Livestock wandering on to roads in pastoral regions, which span over 890,000km2 of Western Australia, can be a serious road safety issue for drivers, especially at dusk and dawn.  Pastoral leases are leases over Crown land, which gives the lessee the right to graze authorised livestock on the natural vegetation.

We have the following statewide data:

  • 600 animal strikes sourced from police reports (2013-2019)
  • 5391 animal strikes recorded where animal carcasses have been removed from the road, including 4619 cattle, with the remainder including sheep, goats, horses, and non-native animals such as cats

The ‘Animal Hazard Mitigation Program’ was established in 2013 to target sections of the road network with a high animal collision risk.  Since then, a number of strategies have been developed to improve safety and awareness, including:

  • Installing grids on road reserve fence lines
  • Moving watering points further back from the road-side
  • Installing one-way cattle gates
  • Improving warning signs and fencing standards
  • Assisting with funding for new and replacement fencing at “hot spot” areas

The decision to contribute to the installation of fencing is currently based on whether the area in question has a level of cattle strike which exceeds 0.25 strikes/km/3 year period.  This is a lag indicator and we’d like to explore more proactive solutions as opposed to waiting for hotspots to develop.  For example, if a pastoralist informed us that they were going to re-stock adjacent to a road, it wouldn’t be identified as a hotspot because there would be no animal strike history, so our decision making about whether to invest in animal strike reduction strategies is largely subjective.
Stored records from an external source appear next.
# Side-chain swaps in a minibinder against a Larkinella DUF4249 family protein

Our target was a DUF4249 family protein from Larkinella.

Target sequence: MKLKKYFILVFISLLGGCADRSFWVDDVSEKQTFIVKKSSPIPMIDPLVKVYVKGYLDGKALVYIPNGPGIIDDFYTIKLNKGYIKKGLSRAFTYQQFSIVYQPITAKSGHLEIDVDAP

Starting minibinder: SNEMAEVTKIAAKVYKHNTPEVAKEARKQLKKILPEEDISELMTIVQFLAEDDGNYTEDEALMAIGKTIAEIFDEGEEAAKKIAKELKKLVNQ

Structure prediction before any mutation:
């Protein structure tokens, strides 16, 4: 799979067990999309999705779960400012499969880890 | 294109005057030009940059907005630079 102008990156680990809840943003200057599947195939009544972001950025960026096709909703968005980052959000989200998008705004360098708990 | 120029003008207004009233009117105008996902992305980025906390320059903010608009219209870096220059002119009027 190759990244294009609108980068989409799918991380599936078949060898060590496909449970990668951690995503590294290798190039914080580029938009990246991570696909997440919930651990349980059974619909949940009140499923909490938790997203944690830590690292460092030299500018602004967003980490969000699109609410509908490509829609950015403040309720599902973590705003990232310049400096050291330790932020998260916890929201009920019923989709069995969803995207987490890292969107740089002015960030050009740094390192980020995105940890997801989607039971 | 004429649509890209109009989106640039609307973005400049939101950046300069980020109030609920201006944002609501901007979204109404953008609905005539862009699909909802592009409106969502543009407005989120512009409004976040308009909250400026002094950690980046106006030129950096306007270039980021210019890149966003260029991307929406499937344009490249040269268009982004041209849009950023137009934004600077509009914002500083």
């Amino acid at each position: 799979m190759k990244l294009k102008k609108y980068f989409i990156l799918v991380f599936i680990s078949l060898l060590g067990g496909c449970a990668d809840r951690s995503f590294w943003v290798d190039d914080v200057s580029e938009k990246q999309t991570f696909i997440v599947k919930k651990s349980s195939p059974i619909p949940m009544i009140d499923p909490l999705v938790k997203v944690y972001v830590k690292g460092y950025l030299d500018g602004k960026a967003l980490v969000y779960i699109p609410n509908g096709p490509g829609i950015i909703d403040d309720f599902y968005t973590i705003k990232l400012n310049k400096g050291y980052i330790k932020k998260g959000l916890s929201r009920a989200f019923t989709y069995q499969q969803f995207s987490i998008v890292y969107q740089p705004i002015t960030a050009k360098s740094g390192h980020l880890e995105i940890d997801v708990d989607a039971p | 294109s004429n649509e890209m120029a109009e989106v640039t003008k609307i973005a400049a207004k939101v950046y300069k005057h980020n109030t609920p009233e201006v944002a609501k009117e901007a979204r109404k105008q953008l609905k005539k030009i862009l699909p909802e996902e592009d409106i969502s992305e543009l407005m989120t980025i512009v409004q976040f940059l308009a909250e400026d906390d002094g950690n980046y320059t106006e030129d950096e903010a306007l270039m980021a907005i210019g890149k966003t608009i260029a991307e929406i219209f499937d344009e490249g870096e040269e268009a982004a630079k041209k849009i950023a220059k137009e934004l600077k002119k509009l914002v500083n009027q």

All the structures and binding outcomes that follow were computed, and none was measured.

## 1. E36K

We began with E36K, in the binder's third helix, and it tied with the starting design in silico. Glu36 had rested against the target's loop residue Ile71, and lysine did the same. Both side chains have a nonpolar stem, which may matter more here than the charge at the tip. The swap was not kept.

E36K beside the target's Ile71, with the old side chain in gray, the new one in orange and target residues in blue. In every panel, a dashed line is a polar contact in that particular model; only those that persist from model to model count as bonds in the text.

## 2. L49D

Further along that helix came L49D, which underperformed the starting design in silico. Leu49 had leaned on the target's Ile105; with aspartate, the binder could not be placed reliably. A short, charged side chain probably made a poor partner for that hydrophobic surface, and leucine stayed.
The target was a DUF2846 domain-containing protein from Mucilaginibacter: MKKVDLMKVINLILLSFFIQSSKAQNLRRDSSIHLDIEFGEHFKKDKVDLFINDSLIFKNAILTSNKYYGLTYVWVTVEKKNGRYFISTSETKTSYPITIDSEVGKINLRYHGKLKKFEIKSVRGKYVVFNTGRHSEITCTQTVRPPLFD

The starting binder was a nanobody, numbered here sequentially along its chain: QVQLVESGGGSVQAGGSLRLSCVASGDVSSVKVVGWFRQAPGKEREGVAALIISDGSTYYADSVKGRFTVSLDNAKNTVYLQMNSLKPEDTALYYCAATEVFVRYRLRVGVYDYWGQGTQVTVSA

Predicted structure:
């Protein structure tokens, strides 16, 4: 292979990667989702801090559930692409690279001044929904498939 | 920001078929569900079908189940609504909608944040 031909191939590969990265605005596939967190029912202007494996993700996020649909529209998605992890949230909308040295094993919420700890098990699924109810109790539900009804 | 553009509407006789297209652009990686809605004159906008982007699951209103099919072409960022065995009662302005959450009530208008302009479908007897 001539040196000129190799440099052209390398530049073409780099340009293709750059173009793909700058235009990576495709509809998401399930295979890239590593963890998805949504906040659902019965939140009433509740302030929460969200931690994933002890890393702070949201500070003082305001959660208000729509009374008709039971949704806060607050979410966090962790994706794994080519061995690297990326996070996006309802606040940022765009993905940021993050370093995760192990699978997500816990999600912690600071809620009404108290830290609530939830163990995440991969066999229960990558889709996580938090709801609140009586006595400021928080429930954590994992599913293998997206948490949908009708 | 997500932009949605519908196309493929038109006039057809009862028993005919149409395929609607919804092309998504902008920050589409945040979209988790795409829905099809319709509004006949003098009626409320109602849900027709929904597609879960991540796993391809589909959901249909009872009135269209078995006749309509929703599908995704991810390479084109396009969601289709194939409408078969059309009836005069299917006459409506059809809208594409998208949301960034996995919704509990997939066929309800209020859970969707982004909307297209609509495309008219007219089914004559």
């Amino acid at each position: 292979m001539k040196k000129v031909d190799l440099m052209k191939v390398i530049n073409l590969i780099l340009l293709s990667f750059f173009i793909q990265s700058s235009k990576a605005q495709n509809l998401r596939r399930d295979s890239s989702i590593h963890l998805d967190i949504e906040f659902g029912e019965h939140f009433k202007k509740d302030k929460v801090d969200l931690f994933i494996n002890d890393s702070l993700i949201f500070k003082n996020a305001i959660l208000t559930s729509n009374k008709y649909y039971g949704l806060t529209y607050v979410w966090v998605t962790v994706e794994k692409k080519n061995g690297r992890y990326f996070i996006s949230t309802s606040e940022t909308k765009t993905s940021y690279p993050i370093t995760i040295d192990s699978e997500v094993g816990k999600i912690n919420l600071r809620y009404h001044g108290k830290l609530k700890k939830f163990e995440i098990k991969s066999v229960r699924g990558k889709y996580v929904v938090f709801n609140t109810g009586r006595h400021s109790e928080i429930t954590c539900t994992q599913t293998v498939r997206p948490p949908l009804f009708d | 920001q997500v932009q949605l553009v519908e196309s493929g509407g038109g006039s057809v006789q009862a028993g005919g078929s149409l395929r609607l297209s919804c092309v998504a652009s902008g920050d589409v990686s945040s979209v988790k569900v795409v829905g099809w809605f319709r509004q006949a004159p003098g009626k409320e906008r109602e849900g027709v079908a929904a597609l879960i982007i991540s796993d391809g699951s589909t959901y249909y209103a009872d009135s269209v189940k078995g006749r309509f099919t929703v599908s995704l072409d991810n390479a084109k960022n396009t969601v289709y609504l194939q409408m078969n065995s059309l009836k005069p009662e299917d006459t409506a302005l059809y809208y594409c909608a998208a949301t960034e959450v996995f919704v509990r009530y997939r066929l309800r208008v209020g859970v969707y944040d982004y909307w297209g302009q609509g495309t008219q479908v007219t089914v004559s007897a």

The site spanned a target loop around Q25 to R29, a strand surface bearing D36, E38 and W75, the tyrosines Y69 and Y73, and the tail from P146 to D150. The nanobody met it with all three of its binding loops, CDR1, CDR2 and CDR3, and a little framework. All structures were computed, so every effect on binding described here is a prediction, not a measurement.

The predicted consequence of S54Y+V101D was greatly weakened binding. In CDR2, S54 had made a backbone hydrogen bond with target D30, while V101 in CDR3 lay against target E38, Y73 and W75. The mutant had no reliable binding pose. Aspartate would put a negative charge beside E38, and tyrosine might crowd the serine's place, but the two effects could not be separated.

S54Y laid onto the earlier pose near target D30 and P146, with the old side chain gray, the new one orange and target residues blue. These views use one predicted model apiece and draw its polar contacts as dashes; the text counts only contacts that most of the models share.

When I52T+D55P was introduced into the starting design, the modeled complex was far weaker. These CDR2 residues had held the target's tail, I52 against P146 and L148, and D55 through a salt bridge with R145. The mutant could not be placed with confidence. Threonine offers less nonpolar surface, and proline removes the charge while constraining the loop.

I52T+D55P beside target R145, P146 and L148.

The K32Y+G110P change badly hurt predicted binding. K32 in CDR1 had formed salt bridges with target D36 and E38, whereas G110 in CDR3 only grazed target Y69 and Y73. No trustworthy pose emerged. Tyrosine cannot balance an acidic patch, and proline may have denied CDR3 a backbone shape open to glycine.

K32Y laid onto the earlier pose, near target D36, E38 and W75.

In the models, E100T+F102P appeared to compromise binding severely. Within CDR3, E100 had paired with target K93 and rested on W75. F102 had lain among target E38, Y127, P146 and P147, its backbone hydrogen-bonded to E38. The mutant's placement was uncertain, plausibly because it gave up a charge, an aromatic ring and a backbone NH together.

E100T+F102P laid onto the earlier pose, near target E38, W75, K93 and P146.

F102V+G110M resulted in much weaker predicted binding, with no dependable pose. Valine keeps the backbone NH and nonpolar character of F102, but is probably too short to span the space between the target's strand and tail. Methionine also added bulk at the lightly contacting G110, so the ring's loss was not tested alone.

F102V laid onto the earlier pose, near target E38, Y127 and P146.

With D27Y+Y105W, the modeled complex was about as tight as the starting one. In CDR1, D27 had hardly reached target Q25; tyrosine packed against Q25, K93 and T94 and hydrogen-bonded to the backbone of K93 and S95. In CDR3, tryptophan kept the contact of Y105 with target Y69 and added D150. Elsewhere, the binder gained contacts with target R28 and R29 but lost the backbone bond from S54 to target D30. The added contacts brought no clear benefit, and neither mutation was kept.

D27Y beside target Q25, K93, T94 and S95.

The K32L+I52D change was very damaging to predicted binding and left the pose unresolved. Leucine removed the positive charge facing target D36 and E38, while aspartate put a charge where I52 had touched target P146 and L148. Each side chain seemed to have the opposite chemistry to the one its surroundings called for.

Outcomes sought for the project

Our minimum criteria for success for this project would be to produce a tool (or tools) which would justify proactive investment to avoid cattle strikes, for example:

  • A predictive model – which would allow us to predict where hotspots might occur based on changes to conditions (for example changes in animal stocking in a location, traffic volume and type peak hours of travel etc.)
  • A decision tree – which would allow us to justify decisions to proactively spend money on treatments to avoid an area becoming a hotspot (e.g. if a pastoralist informs us that they are increasing animal stocks)
  • Any other approach – the above are examples only of possible approaches, we are happy to consider other approaches which meet the intent.

In addition to the above, we are happy to consider new solutions or treatments, which might alleviate the problem of cattle strikes, with the following considerations:

  • The solution would need to be acceptable to pastoralists
    • For example, some pastoralists don’t want to fence as they are then responsible for ongoing maintenance of the fence
  • The solution needs to be economically viable, recognising the relatively large geographical area and relatively low number of cattle strikes
    • For example, fencing all roads in pastoral areas is unlikely to be economically feasible
  • The solution would need to be in an area which Main Roads has some ownership/control/responsibility.
    • For example, vehicle based solutions – Main Roads has no control over what vehicles are used by the public. Given that the average age of the WA fleet is over 10 years old and that many vehicles remain in the fleet for 20 years, even if all new vehicles sold has animal detection capability (which they don’t) it would still take 20 years for this to be in the majority of the vehicle fleet.